[Records from a collection]
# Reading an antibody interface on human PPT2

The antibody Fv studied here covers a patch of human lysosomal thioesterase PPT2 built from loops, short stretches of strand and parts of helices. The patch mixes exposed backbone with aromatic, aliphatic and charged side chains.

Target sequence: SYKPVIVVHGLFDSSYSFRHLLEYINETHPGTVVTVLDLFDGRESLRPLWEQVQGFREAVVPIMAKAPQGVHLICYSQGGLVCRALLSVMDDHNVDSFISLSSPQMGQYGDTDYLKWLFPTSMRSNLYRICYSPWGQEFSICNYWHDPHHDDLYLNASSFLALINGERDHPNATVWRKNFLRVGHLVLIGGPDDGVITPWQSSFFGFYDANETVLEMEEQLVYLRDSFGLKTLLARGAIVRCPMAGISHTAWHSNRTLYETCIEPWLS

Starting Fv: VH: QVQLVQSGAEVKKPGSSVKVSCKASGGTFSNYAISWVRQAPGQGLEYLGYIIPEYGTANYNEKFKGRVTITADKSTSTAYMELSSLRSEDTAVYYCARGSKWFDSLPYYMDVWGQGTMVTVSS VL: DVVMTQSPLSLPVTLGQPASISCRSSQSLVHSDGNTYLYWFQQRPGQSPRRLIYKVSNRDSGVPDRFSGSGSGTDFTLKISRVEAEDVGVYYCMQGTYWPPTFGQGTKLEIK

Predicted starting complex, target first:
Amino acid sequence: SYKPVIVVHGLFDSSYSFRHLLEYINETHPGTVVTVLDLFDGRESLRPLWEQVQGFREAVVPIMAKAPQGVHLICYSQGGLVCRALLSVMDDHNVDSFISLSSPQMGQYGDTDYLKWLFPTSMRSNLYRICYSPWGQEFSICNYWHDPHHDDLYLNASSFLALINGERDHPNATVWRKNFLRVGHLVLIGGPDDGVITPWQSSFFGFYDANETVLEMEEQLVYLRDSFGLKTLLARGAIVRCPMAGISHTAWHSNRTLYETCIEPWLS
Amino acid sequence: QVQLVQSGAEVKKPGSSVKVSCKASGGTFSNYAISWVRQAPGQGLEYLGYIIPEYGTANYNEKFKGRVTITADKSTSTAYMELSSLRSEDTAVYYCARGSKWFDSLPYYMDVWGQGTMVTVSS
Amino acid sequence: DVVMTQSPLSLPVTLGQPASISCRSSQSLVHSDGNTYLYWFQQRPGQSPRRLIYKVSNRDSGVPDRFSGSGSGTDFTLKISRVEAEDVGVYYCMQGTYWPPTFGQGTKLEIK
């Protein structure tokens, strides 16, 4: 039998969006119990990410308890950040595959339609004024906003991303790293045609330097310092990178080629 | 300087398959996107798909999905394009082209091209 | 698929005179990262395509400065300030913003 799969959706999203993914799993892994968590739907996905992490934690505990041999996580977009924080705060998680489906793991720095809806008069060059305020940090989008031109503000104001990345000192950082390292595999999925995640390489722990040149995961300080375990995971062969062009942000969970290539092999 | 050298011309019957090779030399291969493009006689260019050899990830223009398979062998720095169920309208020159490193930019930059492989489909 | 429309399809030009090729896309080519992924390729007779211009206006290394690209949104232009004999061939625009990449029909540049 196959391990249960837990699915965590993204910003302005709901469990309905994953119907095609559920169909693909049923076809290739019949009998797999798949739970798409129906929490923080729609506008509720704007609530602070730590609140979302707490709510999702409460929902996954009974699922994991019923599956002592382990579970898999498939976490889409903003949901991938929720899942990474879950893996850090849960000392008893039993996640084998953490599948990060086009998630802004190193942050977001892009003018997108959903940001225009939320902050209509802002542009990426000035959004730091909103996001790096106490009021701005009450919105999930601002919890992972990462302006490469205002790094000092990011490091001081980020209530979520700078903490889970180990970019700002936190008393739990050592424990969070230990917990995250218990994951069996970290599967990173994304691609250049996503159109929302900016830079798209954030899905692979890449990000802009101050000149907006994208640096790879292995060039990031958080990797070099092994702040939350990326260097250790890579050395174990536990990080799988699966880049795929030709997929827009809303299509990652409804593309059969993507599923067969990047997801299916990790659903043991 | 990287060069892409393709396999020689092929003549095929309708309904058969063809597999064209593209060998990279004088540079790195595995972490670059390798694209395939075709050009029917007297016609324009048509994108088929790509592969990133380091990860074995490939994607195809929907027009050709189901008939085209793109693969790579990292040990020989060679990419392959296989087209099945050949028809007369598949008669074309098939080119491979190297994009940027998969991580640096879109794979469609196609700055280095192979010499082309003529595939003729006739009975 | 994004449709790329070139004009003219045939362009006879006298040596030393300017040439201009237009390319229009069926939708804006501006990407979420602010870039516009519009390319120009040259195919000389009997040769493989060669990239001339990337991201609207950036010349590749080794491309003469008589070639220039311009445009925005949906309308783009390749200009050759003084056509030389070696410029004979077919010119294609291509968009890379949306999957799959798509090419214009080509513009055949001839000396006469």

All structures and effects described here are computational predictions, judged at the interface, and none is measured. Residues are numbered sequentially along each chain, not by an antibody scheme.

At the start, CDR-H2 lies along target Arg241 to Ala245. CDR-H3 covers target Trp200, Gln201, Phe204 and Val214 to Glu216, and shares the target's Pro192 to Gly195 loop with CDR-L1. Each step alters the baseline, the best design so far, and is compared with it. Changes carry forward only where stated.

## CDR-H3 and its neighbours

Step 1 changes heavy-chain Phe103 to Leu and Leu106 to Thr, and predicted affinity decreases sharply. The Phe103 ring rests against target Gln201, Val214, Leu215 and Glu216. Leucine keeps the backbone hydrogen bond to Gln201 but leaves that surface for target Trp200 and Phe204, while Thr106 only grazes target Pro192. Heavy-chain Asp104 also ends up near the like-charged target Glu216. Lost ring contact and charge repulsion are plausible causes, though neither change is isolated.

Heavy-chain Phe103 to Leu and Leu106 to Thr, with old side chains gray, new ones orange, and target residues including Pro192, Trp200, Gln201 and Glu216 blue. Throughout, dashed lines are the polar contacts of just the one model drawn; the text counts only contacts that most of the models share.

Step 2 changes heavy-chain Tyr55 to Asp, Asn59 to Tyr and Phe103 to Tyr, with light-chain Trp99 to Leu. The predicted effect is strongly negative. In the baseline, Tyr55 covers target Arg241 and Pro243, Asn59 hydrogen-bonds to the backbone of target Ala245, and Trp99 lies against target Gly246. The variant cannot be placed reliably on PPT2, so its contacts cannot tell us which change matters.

> _TASK INSTRUCTIONS_: Copy the records above. Keep every word as it is.

> _WRITTEN SOLUTION_:
# Reading an antibody interface on human PPT2

The antibody Fv studied here covers a patch of human lysosomal thioesterase PPT2 built from loops, short stretches of strand and parts of helices. The patch mixes exposed backbone with aromatic, aliphatic and charged side chains.

Target sequence: SYKPVIVVHGLFDSSYSFRHLLEYINETHPGTVVTVLDLFDGRESLRPLWEQVQGFREAVVPIMAKAPQGVHLICYSQGGLVCRALLSVMDDHNVDSFISLSSPQMGQYGDTDYLKWLFPTSMRSNLYRICYSPWGQEFSICNYWHDPHHDDLYLNASSFLALINGERDHPNATVWRKNFLRVGHLVLIGGPDDGVITPWQSSFFGFYDANETVLEMEEQLVYLRDSFGLKTLLARGAIVRCPMAGISHTAWHSNRTLYETCIEPWLS

Starting Fv: VH: QVQLVQSGAEVKKPGSSVKVSCKASGGTFSNYAISWVRQAPGQGLEYLGYIIPEYGTANYNEKFKGRVTITADKSTSTAYMELSSLRSEDTAVYYCARGSKWFDSLPYYMDVWGQGTMVTVSS VL: DVVMTQSPLSLPVTLGQPASISCRSSQSLVHSDGNTYLYWFQQRPGQSPRRLIYKVSNRDSGVPDRFSGSGSGTDFTLKISRVEAEDVGVYYCMQGTYWPPTFGQGTKLEIK

Predicted starting complex, target first:
Amino acid sequence: SYKPVIVVHGLFDSSYSFRHLLEYINETHPGTVVTVLDLFDGRESLRPLWEQVQGFREAVVPIMAKAPQGVHLICYSQGGLVCRALLSVMDDHNVDSFISLSSPQMGQYGDTDYLKWLFPTSMRSNLYRICYSPWGQEFSICNYWHDPHHDDLYLNASSFLALINGERDHPNATVWRKNFLRVGHLVLIGGPDDGVITPWQSSFFGFYDANETVLEMEEQLVYLRDSFGLKTLLARGAIVRCPMAGISHTAWHSNRTLYETCIEPWLS
Amino acid sequence: QVQLVQSGAEVKKPGSSVKVSCKASGGTFSNYAISWVRQAPGQGLEYLGYIIPEYGTANYNEKFKGRVTITADKSTSTAYMELSSLRSEDTAVYYCARGSKWFDSLPYYMDVWGQGTMVTVSS
Amino acid sequence: DVVMTQSPLSLPVTLGQPASISCRSSQSLVHSDGNTYLYWFQQRPGQSPRRLIYKVSNRDSGVPDRFSGSGSGTDFTLKISRVEAEDVGVYYCMQGTYWPPTFGQGTKLEIK
């Protein structure tokens, strides 16, 4: 039998969006119990990410308890950040595959339609004024906003991303790293045609330097310092990178080629 | 300087398959996107798909999905394009082209091209 | 698929005179990262395509400065300030913003 799969959706999203993914799993892994968590739907996905992490934690505990041999996580977009924080705060998680489906793991720095809806008069060059305020940090989008031109503000104001990345000192950082390292595999999925995640390489722990040149995961300080375990995971062969062009942000969970290539092999 | 050298011309019957090779030399291969493009006689260019050899990830223009398979062998720095169920309208020159490193930019930059492989489909 | 429309399809030009090729896309080519992924390729007779211009206006290394690209949104232009004999061939625009990449029909540049 196959391990249960837990699915965590993204910003302005709901469990309905994953119907095609559920169909693909049923076809290739019949009998797999798949739970798409129906929490923080729609506008509720704007609530602070730590609140979302707490709510999702409460929902996954009974699922994991019923599956002592382990579970898999498939976490889409903003949901991938929720899942990474879950893996850090849960000392008893039993996640084998953490599948990060086009998630802004190193942050977001892009003018997108959903940001225009939320902050209509802002542009990426000035959004730091909103996001790096106490009021701005009450919105999930601002919890992972990462302006490469205002790094000092990011490091001081980020209530979520700078903490889970180990970019700002936190008393739990050592424990969070230990917990995250218990994951069996970290599967990173994304691609250049996503159109929302900016830079798209954030899905692979890449990000802009101050000149907006994208640096790879292995060039990031958080990797070099092994702040939350990326260097250790890579050395174990536990990080799988699966880049795929030709997929827009809303299509990652409804593309059969993507599923067969990047997801299916990790659903043991 | 990287060069892409393709396999020689092929003549095929309708309904058969063809597999064209593209060998990279004088540079790195595995972490670059390798694209395939075709050009029917007297016609324009048509994108088929790509592969990133380091990860074995490939994607195809929907027009050709189901008939085209793109693969790579990292040990020989060679990419392959296989087209099945050949028809007369598949008669074309098939080119491979190297994009940027998969991580640096879109794979469609196609700055280095192979010499082309003529595939003729006739009975 | 994004449709790329070139004009003219045939362009006879006298040596030393300017040439201009237009390319229009069926939708804006501006990407979420602010870039516009519009390319120009040259195919000389009997040769493989060669990239001339990337991201609207950036010349590749080794491309003469008589070639220039311009445009925005949906309308783009390749200009050759003084056509030389070696410029004979077919010119294609291509968009890379949306999957799959798509090419214009080509513009055949001839000396006469």

All structures and effects described here are computational predictions, judged at the interface, and none is measured. Residues are numbered sequentially along each chain, not by an antibody scheme.

At the start, CDR-H2 lies along target Arg241 to Ala245. CDR-H3 covers target Trp200, Gln201, Phe204 and Val214 to Glu216, and shares the target's Pro192 to Gly195 loop with CDR-L1. Each step alters the baseline, the best design so far, and is compared with it. Changes carry forward only where stated.

## CDR-H3 and its neighbours

Step 1 changes heavy-chain Phe103 to Leu and Leu106 to Thr, and predicted affinity decreases sharply. The Phe103 ring rests against target Gln201, Val214, Leu215 and Glu216. Leucine keeps the backbone hydrogen bond to Gln201 but leaves that surface for target Trp200 and Phe204, while Thr106 only grazes target Pro192. Heavy-chain Asp104 also ends up near the like-charged target Glu216. Lost ring contact and charge repulsion are plausible causes, though neither change is isolated.

Heavy-chain Phe103 to Leu and Leu106 to Thr, with old side chains gray, new ones orange, and target residues including Pro192, Trp200, Gln201 and Glu216 blue. Throughout, dashed lines are the polar contacts of just the one model drawn; the text counts only contacts that most of the models share.

Step 2 changes heavy-chain Tyr55 to Asp, Asn59 to Tyr and Phe103 to Tyr, with light-chain Trp99 to Leu. The predicted effect is strongly negative. In the baseline, Tyr55 covers target Arg241 and Pro243, Asn59 hydrogen-bonds to the backbone of target Ala245, and Trp99 lies against target Gly246. The variant cannot be placed reliably on PPT2, so its contacts cannot tell us which change matters.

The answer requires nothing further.